• **Data records**:
========================

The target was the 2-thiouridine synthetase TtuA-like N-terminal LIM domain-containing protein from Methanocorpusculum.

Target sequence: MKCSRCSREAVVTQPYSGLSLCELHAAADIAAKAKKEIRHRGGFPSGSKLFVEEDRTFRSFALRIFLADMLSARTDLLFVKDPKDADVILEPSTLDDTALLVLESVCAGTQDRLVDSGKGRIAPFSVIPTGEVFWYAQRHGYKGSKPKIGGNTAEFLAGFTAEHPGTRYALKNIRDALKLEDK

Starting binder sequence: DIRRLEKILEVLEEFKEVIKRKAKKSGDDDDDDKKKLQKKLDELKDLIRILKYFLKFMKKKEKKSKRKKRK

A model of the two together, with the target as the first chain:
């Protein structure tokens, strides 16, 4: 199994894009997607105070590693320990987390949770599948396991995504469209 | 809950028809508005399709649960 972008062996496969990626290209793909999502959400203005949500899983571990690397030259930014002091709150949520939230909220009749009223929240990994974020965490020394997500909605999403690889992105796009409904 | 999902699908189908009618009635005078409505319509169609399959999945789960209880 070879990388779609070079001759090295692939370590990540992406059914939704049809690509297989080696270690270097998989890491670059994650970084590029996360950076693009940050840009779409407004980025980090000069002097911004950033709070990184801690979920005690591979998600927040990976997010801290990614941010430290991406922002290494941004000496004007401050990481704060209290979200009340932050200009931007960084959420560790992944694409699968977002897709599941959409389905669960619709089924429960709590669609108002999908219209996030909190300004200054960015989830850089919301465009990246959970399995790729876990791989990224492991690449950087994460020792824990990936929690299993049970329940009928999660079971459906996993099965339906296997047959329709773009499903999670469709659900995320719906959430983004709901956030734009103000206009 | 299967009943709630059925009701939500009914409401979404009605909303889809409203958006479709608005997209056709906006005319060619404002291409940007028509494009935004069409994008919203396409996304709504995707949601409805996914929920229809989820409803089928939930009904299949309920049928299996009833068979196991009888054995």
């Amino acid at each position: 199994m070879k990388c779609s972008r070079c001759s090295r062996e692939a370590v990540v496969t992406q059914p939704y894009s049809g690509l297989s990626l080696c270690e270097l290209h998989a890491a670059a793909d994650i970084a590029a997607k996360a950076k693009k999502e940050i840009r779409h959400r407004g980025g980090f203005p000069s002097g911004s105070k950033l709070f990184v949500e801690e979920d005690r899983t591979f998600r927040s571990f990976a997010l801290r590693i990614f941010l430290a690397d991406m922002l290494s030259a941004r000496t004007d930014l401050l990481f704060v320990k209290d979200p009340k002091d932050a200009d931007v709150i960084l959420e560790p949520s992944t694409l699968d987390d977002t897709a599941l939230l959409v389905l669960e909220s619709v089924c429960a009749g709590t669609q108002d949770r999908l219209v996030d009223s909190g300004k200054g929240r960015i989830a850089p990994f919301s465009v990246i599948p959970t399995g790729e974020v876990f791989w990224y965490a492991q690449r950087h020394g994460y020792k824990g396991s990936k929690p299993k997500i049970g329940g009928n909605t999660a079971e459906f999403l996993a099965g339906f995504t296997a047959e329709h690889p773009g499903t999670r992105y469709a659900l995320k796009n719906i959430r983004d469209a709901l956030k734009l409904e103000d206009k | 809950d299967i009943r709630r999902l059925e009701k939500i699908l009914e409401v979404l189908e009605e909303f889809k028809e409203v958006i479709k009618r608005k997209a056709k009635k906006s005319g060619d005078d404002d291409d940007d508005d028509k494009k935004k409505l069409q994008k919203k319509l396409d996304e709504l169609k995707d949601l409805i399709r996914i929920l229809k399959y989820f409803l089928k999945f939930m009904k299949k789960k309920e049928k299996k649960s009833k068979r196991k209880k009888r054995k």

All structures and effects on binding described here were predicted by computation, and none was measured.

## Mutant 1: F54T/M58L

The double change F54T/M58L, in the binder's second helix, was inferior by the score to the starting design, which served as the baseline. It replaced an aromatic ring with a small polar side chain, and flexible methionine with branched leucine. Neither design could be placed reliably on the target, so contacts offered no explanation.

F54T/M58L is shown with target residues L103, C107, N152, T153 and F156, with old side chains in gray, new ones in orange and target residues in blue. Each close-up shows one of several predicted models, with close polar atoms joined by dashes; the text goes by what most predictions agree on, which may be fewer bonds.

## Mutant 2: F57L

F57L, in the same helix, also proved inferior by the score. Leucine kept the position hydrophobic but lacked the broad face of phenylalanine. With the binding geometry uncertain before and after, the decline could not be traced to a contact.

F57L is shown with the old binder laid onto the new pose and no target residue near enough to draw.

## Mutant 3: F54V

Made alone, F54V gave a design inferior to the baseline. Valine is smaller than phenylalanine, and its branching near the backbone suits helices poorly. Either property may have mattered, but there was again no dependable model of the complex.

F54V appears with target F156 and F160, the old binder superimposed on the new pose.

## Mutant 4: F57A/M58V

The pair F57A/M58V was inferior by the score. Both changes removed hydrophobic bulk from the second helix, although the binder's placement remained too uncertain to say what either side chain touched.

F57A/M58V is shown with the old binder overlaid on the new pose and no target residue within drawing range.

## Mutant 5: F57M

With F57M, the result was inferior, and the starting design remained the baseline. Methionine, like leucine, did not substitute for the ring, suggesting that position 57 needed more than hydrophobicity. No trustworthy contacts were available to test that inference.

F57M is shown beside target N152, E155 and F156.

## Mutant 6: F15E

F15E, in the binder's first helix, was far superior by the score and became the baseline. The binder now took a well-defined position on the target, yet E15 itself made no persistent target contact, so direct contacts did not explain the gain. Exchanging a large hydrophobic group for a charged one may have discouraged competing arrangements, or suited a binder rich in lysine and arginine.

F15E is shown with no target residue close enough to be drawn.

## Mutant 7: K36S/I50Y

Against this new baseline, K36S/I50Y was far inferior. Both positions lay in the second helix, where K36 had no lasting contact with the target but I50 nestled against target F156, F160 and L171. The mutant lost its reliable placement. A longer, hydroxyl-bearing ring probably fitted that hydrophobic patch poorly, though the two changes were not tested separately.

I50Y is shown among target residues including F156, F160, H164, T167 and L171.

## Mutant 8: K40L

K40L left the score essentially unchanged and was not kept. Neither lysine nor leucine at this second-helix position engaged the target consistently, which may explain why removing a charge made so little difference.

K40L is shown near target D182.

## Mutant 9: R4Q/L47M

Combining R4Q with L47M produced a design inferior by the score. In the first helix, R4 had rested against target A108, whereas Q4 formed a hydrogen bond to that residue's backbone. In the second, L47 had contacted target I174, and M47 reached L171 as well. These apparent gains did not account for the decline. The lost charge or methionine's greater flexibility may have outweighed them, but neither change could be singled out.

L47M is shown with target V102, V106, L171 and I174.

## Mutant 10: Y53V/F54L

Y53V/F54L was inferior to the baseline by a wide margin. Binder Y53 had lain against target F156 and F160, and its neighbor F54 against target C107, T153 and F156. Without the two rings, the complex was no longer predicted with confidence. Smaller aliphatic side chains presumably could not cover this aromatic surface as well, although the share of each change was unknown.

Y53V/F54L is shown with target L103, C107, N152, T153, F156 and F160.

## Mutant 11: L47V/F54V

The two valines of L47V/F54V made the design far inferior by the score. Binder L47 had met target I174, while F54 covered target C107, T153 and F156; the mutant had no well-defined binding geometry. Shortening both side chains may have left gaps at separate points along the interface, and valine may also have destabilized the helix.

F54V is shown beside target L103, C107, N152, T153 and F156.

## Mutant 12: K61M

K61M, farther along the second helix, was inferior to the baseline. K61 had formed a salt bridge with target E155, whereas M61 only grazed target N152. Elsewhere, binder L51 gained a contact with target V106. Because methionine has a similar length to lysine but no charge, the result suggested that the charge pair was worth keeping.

========================

Among the entries above, copy exactly only the lines starting with the one containing "K40L left the" and going through the one containing "## Mutant 9: R4Q/L47M", both ends included.

• **Problem solution**:
K40L left the score essentially unchanged and was not kept. Neither lysine nor leucine at this second-helix position engaged the target consistently, which may explain why removing a charge made so little difference.

K40L is shown near target D182.

## Mutant 9: R4Q/L47M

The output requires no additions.